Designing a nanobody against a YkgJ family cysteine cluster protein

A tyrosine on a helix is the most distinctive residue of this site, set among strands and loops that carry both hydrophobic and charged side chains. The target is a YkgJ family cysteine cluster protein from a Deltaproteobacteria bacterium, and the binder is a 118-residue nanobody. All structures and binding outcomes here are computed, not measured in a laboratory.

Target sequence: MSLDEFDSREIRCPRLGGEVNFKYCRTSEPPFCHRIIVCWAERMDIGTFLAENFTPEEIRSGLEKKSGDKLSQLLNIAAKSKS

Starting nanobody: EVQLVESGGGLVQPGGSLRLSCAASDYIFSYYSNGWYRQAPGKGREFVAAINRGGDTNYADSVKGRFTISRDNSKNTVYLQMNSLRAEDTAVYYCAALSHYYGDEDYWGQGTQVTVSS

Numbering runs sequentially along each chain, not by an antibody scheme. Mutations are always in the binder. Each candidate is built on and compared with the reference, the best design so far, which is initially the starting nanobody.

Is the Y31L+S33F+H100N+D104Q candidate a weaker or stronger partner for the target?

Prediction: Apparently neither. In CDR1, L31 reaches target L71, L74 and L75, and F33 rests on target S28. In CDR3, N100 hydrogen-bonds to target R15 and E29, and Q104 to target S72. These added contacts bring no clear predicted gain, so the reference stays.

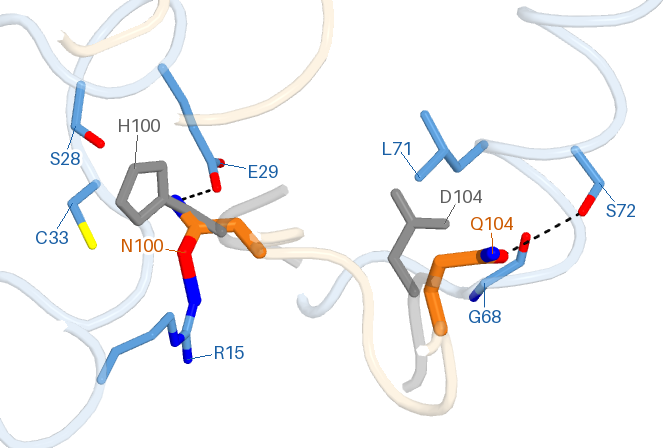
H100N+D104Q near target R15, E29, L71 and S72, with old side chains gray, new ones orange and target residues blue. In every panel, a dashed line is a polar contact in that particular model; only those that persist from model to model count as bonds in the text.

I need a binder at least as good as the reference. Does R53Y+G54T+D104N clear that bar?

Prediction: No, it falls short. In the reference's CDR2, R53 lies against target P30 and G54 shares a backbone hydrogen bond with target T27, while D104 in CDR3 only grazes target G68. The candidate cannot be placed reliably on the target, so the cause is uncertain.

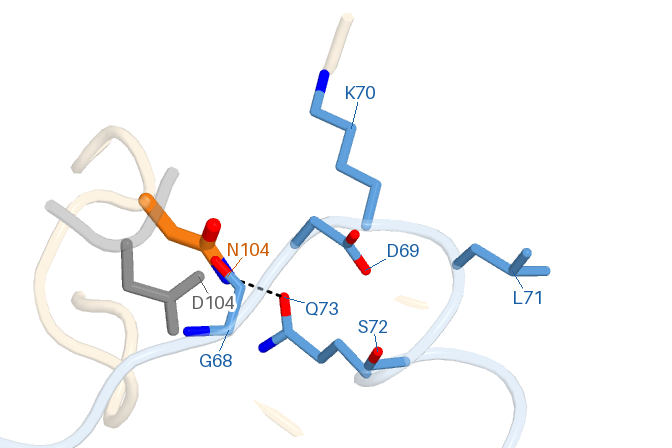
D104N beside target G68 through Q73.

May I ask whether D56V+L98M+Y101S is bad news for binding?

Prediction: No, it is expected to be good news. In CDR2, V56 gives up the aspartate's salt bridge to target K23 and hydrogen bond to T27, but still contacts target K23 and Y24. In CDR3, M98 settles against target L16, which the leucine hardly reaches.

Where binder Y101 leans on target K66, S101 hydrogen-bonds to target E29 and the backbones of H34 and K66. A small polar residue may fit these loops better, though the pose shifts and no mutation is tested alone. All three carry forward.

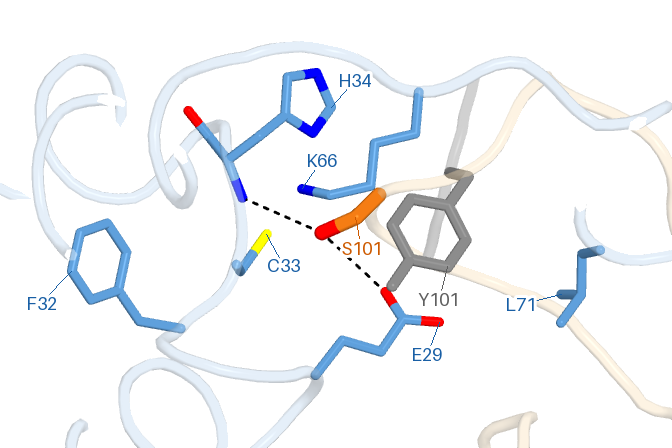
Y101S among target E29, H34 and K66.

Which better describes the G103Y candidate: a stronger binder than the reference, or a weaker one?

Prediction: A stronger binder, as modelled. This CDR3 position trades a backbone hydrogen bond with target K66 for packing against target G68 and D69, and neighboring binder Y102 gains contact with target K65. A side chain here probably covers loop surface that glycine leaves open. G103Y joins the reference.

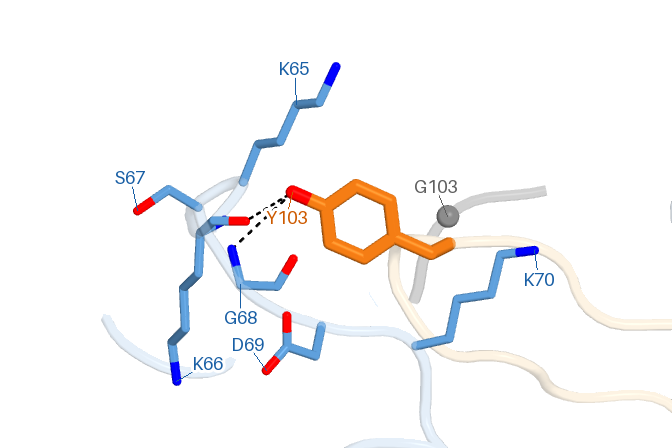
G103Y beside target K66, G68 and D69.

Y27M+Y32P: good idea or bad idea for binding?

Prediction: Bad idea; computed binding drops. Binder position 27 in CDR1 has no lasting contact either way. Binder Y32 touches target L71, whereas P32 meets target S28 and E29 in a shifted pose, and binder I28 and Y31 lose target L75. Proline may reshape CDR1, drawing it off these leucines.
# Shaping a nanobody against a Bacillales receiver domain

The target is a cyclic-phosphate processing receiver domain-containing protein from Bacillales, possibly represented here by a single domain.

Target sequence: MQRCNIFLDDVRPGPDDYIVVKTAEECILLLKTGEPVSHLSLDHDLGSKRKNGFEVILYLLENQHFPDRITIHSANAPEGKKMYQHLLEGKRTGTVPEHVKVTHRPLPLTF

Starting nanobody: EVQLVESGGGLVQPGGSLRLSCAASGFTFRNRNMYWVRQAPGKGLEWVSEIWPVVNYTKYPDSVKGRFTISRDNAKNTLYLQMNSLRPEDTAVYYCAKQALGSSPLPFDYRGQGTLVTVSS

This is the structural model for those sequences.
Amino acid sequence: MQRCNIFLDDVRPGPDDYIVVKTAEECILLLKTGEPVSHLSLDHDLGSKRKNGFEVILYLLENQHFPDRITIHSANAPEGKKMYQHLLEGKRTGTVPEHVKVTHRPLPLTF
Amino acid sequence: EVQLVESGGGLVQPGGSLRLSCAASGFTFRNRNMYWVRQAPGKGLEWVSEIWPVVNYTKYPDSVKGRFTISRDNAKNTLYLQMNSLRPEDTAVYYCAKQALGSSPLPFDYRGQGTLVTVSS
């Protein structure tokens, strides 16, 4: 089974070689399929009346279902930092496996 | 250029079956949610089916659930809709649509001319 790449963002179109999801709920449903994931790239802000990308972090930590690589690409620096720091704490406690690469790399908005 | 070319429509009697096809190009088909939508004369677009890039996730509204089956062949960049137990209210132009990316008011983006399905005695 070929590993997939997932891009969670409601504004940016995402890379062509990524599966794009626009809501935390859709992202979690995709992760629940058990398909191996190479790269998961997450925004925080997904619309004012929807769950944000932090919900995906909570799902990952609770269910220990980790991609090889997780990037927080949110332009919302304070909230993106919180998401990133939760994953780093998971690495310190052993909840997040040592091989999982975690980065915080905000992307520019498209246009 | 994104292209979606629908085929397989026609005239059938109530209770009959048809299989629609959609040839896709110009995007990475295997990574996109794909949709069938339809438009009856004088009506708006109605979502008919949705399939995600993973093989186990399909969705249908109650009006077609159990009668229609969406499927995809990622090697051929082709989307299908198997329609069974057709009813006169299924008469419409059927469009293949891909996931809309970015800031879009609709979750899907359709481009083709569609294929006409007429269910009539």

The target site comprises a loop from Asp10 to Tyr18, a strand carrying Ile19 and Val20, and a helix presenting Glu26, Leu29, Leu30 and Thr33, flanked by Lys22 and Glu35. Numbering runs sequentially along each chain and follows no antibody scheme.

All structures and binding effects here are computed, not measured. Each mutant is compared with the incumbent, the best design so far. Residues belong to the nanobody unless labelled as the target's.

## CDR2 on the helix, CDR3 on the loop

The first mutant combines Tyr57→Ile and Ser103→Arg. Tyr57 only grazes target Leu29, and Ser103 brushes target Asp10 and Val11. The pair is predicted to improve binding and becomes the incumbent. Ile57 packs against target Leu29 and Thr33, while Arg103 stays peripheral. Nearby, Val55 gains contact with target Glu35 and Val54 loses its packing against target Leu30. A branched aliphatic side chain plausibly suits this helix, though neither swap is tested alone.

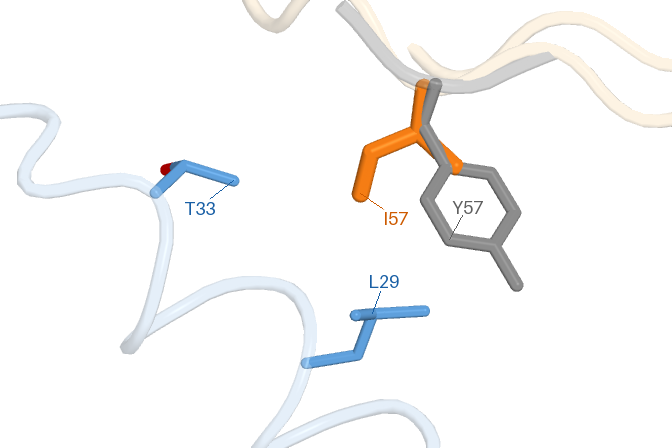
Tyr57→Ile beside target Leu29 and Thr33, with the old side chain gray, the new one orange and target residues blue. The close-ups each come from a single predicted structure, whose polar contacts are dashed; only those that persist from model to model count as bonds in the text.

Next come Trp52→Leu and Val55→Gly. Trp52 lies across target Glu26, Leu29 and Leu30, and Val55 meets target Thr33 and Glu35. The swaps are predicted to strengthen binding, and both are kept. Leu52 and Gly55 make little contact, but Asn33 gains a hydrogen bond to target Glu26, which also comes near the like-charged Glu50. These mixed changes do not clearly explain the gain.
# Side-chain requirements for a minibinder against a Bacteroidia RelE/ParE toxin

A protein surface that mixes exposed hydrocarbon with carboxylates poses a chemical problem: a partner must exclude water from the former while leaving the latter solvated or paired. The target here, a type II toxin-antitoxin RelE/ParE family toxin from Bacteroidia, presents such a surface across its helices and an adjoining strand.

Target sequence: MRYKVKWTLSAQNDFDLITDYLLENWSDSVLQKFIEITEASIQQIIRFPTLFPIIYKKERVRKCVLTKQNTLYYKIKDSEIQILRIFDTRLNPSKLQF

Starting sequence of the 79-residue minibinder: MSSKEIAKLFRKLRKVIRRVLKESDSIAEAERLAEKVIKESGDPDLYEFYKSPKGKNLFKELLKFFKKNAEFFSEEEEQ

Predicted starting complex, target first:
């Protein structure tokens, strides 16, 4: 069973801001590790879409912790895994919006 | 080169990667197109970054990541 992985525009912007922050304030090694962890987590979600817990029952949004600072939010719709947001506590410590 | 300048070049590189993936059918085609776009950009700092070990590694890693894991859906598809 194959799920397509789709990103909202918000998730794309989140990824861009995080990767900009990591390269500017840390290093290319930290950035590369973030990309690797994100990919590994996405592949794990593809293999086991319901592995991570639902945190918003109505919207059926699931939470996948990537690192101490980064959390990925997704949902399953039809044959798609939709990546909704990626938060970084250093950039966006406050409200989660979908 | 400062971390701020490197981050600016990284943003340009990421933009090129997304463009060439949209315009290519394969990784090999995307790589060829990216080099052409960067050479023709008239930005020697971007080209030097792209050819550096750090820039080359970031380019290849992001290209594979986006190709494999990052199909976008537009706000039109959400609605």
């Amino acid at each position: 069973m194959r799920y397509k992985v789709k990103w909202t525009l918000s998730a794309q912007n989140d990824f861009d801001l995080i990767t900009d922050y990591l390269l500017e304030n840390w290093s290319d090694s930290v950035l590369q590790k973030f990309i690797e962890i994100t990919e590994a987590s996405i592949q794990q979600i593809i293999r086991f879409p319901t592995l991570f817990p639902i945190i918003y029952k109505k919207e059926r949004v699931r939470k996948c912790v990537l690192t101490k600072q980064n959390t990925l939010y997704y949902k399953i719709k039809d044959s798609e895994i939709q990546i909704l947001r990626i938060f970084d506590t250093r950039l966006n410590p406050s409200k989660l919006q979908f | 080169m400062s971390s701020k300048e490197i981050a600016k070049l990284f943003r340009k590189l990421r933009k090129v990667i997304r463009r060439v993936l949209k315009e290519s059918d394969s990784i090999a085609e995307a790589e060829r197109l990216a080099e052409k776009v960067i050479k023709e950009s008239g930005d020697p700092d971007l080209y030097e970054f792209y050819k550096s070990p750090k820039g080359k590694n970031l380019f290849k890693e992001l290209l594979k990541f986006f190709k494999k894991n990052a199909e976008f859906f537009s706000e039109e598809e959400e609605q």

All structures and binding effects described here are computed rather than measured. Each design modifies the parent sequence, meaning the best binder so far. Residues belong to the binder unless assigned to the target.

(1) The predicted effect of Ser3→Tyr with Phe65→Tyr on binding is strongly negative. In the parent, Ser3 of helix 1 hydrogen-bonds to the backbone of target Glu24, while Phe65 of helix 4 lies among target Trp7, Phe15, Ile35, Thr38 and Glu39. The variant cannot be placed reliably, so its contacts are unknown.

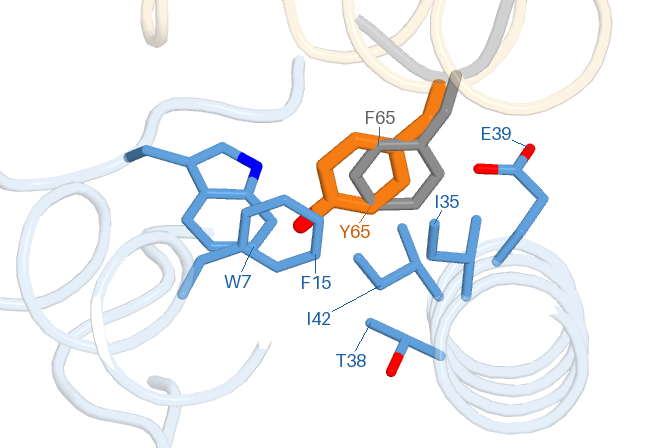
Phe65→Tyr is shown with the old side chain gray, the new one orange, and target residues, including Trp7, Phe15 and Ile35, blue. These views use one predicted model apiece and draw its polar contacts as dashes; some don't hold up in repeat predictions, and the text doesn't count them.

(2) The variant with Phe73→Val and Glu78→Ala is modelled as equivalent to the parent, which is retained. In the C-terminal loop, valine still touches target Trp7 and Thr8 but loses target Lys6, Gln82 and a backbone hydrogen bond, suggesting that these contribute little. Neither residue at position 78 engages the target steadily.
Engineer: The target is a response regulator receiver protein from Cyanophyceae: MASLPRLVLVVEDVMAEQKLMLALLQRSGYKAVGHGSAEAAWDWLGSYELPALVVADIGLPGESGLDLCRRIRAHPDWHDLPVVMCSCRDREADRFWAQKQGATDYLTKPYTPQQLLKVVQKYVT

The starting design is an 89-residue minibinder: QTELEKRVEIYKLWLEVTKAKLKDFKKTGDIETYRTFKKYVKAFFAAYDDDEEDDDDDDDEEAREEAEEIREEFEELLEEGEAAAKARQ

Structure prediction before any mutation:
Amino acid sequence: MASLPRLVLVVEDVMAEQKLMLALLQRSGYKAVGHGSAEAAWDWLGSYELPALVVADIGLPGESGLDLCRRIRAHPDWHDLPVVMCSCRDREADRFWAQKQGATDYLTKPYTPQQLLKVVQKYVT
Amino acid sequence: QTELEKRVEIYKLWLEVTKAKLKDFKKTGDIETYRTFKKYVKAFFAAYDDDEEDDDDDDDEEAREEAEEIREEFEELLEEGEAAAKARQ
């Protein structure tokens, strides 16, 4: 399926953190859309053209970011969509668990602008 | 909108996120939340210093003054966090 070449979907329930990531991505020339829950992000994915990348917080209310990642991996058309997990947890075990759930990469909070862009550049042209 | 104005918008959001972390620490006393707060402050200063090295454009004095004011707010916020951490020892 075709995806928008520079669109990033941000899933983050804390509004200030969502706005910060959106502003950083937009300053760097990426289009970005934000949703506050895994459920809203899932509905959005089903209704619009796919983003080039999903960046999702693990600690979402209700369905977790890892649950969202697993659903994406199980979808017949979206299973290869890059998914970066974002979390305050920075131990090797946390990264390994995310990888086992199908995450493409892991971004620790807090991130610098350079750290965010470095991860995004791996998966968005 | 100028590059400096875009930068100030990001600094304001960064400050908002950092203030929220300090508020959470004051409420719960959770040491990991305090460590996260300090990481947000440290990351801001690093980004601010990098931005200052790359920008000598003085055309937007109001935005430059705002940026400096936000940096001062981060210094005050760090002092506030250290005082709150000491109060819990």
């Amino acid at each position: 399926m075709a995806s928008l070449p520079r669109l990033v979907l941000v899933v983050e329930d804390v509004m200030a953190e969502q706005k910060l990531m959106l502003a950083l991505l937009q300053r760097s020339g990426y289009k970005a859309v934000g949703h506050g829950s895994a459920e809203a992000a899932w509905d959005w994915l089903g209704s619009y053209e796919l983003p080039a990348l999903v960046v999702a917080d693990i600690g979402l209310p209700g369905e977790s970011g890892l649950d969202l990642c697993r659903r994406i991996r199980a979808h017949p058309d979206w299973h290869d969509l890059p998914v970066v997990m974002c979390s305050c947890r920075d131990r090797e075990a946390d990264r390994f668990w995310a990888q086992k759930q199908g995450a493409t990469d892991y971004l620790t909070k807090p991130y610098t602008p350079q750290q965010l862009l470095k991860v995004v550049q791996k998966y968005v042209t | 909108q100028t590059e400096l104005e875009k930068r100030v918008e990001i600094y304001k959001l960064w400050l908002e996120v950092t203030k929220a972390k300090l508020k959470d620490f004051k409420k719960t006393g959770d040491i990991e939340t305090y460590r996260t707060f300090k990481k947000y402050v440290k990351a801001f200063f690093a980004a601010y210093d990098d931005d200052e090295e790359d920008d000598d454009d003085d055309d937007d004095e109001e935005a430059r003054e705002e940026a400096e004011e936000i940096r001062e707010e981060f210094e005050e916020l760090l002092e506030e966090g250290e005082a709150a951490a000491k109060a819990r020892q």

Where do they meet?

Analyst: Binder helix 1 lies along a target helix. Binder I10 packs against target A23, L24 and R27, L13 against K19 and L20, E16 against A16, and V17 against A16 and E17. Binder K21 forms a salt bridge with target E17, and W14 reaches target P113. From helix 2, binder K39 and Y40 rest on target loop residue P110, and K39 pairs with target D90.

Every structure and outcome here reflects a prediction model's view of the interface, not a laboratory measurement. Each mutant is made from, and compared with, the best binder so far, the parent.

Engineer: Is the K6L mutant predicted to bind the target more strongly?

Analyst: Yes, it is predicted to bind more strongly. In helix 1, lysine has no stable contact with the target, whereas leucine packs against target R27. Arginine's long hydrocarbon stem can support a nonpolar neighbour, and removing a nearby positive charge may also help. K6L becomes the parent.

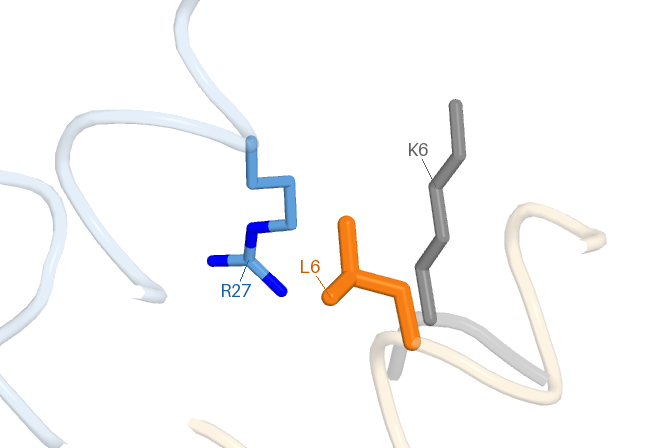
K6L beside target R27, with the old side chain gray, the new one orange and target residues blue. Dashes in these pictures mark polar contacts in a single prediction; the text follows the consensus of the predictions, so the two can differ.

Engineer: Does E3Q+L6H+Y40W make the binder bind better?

Task to carry out
Return each line from the entries above that includes "follows".

Exercise response
The target site comprises a loop from Asp10 to Tyr18, a strand carrying Ile19 and Val20, and a helix presenting Glu26, Leu29, Leu30 and Thr33, flanked by Lys22 and Glu35. Numbering runs sequentially along each chain and follows no antibody scheme.
K6L beside target R27, with the old side chain gray, the new one orange and target residues blue. Dashes in these pictures mark polar contacts in a single prediction; the text follows the consensus of the predictions, so the two can differ.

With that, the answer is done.